If a line in the listing below includes the string "acid", pull it out.

____ MATERIAL TO PROCESS

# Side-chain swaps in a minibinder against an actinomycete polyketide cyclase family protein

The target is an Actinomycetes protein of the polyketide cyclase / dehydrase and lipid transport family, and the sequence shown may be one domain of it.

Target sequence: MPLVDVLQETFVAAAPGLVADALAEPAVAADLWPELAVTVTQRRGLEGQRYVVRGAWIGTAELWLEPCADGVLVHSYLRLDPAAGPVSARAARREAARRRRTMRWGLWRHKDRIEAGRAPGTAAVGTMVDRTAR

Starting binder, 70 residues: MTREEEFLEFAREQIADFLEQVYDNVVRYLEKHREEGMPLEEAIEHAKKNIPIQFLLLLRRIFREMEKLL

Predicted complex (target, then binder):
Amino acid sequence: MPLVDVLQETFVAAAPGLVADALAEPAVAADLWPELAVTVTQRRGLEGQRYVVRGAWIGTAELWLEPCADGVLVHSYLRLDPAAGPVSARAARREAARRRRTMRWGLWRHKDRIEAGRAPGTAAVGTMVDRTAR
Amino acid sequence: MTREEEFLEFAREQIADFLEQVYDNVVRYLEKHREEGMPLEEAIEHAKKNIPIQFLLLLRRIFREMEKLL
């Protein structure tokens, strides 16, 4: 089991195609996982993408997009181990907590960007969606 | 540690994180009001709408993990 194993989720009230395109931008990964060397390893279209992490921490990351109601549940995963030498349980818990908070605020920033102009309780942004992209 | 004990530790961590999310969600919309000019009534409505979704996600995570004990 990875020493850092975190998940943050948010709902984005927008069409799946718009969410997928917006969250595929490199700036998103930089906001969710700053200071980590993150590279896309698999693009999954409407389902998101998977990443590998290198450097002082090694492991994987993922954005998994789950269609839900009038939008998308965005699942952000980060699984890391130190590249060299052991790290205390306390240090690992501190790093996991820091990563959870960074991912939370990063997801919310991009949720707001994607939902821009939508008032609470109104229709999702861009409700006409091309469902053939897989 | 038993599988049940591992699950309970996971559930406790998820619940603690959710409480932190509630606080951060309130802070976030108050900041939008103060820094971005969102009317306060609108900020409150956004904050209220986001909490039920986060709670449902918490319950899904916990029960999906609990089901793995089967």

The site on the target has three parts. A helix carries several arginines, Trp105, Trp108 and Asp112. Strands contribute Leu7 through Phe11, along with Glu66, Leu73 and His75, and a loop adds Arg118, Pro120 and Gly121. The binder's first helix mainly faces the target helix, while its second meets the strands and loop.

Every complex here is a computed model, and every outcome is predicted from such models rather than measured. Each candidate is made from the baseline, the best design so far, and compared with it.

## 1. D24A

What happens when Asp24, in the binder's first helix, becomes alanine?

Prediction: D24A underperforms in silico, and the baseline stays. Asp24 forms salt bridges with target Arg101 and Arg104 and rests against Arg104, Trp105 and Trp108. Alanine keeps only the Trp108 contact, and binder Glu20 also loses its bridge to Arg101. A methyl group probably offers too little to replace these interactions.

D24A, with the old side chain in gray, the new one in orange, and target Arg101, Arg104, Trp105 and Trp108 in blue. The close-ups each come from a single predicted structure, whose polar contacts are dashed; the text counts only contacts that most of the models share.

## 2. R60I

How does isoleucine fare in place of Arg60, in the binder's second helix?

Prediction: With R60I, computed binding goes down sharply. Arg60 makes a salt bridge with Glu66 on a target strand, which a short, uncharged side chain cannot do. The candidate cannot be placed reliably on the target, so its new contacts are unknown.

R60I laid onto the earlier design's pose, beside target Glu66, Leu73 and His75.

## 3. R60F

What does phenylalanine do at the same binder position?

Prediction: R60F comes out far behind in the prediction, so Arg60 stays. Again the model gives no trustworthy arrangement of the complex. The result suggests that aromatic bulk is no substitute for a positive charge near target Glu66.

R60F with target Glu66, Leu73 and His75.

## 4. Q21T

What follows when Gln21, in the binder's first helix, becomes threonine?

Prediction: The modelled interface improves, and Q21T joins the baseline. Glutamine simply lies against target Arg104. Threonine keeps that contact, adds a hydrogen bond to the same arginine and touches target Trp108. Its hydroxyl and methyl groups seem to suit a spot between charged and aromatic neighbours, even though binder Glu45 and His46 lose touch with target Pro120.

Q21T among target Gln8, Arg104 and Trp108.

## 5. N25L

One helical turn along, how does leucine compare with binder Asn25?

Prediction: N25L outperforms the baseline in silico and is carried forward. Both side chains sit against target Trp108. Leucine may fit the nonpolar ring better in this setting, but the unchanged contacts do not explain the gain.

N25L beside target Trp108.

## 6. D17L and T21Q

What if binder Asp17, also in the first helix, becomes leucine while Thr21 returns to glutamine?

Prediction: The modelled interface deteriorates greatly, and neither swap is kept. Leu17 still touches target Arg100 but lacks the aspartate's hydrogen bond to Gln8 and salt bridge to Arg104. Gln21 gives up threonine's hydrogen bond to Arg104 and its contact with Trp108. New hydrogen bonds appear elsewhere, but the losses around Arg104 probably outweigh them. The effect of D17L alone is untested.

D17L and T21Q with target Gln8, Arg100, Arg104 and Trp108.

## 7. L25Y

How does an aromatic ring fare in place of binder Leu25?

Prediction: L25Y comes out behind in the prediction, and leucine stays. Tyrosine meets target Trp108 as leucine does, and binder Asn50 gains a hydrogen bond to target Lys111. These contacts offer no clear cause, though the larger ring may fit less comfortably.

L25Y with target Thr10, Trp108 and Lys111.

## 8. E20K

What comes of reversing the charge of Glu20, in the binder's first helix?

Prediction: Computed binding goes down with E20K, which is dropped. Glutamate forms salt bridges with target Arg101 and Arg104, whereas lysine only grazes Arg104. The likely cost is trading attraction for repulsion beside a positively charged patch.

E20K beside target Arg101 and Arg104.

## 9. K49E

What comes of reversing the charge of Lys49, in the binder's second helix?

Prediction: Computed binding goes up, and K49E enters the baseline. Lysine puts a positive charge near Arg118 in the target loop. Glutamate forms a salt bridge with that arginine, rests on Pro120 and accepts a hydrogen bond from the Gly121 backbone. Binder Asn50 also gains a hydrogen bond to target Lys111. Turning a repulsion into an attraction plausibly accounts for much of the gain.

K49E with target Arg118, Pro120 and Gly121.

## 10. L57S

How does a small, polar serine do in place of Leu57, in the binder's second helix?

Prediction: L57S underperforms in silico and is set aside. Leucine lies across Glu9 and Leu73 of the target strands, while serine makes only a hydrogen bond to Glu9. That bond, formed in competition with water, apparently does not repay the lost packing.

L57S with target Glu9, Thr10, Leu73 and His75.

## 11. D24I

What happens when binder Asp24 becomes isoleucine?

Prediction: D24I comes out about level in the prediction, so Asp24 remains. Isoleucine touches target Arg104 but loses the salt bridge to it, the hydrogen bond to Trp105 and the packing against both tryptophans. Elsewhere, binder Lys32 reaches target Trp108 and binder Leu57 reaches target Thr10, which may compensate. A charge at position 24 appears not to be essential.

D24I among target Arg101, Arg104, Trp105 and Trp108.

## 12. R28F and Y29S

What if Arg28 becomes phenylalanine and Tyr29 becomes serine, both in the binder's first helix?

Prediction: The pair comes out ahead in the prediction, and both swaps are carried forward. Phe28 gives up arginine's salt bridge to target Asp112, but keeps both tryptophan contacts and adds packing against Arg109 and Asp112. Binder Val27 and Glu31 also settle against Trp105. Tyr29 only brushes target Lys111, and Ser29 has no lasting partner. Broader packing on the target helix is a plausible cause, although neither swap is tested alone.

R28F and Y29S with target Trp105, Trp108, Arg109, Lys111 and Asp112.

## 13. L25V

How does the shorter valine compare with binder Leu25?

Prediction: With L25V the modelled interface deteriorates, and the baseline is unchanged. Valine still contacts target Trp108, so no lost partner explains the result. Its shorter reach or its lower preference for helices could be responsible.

________

* [WRITTEN RESPONSE]:
Amino acid sequence: MPLVDVLQETFVAAAPGLVADALAEPAVAADLWPELAVTVTQRRGLEGQRYVVRGAWIGTAELWLEPCADGVLVHSYLRLDPAAGPVSARAARREAARRRRTMRWGLWRHKDRIEAGRAPGTAAVGTMVDRTAR
Amino acid sequence: MTREEEFLEFAREQIADFLEQVYDNVVRYLEKHREEGMPLEEAIEHAKKNIPIQFLLLLRRIFREMEKLL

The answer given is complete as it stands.